Impact of prolonged rice cultivation on coupling relationship among C, Fe, and Fe-reducing bacteria over a 1000-year paddy soil chronosequence

Long-term soil chronosequences are valuable model systems for investigating pedogenesis and investigating the process of element coupling. Here, we assessed the coupling relationships among C, Fe, and Fe-reducing bacteria (Anaeromyxobacter, Geobacter, and Shewanella) in a paddy soil chronosequence of approximately 50 to 1000 years. Soils of the chronosequence originated from tidal marsh under nearly identical landscape and climate conditions. During 1000 years of rice cultivation, soil organic carbon (SOC) contents in surface horizons (0–20 cm) increased from 10.4 to 21.8 g kg−1. In contrast, total Fe contents declined from 59.6 to 45.1 g kg−1 during the initial 50 years of paddy rice cultivation and then further decreased at a low rate of 0.004 g kg−1 soil year−1 (equivalent to 10 kg ha−1 soil year−1). Organically complexed Fe oxides (Fep) increased from 219 to 642 mg g−1 with increasing time of pedogenesis, but free total Fe oxides (Fed) and amorphous Fe oxides (Feo) declined at early stage of soil development, followed by a slow accumulation at later stages of the chronosequence.
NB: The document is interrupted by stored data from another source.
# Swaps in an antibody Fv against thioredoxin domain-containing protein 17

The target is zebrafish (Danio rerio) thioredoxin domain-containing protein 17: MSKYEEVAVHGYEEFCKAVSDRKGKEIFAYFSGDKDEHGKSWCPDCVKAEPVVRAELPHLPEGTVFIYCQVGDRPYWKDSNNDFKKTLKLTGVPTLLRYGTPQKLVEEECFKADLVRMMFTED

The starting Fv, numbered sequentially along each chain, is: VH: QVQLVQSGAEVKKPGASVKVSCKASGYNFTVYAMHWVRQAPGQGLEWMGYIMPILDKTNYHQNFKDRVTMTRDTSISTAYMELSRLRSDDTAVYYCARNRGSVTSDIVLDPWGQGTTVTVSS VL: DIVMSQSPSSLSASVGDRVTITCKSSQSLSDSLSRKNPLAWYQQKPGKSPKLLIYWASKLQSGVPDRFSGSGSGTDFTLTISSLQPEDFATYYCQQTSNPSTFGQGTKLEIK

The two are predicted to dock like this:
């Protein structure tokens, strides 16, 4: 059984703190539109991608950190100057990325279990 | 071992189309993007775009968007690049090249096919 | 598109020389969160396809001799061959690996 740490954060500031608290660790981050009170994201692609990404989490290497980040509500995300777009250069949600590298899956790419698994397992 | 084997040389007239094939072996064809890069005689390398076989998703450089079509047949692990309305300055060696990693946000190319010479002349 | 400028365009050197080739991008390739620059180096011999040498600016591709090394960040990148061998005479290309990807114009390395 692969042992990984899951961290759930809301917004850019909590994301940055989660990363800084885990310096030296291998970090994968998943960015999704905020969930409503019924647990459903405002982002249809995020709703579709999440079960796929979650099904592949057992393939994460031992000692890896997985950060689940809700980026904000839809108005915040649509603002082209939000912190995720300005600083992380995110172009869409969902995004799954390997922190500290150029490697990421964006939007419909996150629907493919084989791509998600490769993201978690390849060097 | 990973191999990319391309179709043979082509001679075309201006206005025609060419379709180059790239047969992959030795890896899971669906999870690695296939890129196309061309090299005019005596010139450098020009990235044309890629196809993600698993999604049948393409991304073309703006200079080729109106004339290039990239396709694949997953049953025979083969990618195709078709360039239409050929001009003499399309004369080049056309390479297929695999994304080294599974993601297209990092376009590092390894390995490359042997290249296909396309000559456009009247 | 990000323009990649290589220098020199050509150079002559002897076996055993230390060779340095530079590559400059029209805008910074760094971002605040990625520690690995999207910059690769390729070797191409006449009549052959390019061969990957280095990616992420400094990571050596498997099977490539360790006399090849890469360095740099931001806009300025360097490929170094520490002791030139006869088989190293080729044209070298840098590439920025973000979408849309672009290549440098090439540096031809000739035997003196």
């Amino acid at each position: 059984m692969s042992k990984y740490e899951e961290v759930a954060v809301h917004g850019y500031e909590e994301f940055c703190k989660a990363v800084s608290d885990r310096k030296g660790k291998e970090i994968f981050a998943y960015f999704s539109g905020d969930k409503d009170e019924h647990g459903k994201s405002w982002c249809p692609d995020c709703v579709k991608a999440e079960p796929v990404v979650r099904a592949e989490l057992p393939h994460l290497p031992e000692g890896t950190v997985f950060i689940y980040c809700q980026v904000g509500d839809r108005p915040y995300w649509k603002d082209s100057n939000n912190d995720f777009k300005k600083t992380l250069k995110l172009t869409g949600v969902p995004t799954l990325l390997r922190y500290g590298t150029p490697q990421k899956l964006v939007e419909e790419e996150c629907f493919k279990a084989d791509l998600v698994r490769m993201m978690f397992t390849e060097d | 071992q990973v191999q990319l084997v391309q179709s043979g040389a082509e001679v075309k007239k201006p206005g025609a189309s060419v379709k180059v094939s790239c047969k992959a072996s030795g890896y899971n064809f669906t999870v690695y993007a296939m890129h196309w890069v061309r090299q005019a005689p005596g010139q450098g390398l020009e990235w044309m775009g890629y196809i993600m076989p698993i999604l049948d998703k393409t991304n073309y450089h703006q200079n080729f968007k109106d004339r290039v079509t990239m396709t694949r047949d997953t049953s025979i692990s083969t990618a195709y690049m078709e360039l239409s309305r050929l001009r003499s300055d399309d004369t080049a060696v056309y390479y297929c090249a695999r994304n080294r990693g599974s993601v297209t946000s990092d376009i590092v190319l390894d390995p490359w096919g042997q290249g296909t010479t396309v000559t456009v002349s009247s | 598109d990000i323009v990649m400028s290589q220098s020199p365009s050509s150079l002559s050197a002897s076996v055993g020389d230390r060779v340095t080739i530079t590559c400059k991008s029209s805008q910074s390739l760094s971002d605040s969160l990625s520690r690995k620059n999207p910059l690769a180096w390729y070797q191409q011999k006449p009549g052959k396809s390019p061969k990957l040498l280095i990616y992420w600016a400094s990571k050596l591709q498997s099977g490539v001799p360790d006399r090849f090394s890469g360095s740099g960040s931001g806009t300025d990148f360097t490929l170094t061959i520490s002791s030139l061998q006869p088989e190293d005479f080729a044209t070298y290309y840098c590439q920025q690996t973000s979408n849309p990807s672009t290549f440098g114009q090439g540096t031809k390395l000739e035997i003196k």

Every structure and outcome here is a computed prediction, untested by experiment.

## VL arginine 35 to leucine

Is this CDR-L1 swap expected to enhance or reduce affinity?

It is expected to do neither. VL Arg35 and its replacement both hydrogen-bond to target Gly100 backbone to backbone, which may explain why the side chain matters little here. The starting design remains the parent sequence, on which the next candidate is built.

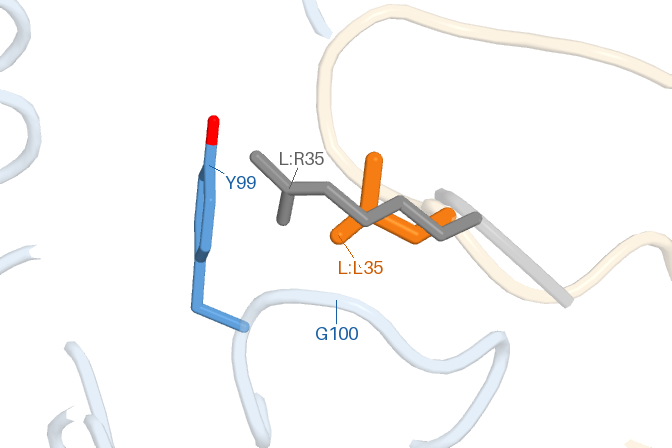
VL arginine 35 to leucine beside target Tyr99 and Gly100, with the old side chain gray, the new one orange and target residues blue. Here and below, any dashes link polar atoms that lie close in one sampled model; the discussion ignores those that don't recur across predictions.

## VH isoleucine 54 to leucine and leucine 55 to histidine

Gene copy numbers of Anaeromyxobacter and Geobacter increased from 4.6 × 105 and 3.6 × 106 copies g−1 to 3.8 × 107 and 3.6 × 107 copies g−1 dry soil with continuous paddy rice cultivation, while concurrently Shewanella gene abundance decreased gradually from 4.5 × 105 to 9.3 × 104 copies g−1 dry soil. Using structural equation modeling (SEM), different coupling relationships were observed among C, Fe, and Fe-reducing bacteria for the first 300 years of paddy chronosequence and thereafter. Overall, all Fe-reducing bacteria did not show consistent variation. With the stable microbial community and iron oxide fractions, the microbially mediated dissimilatory coupling relationship between C and Fe becomes simple during 1000 years of paddy soil development.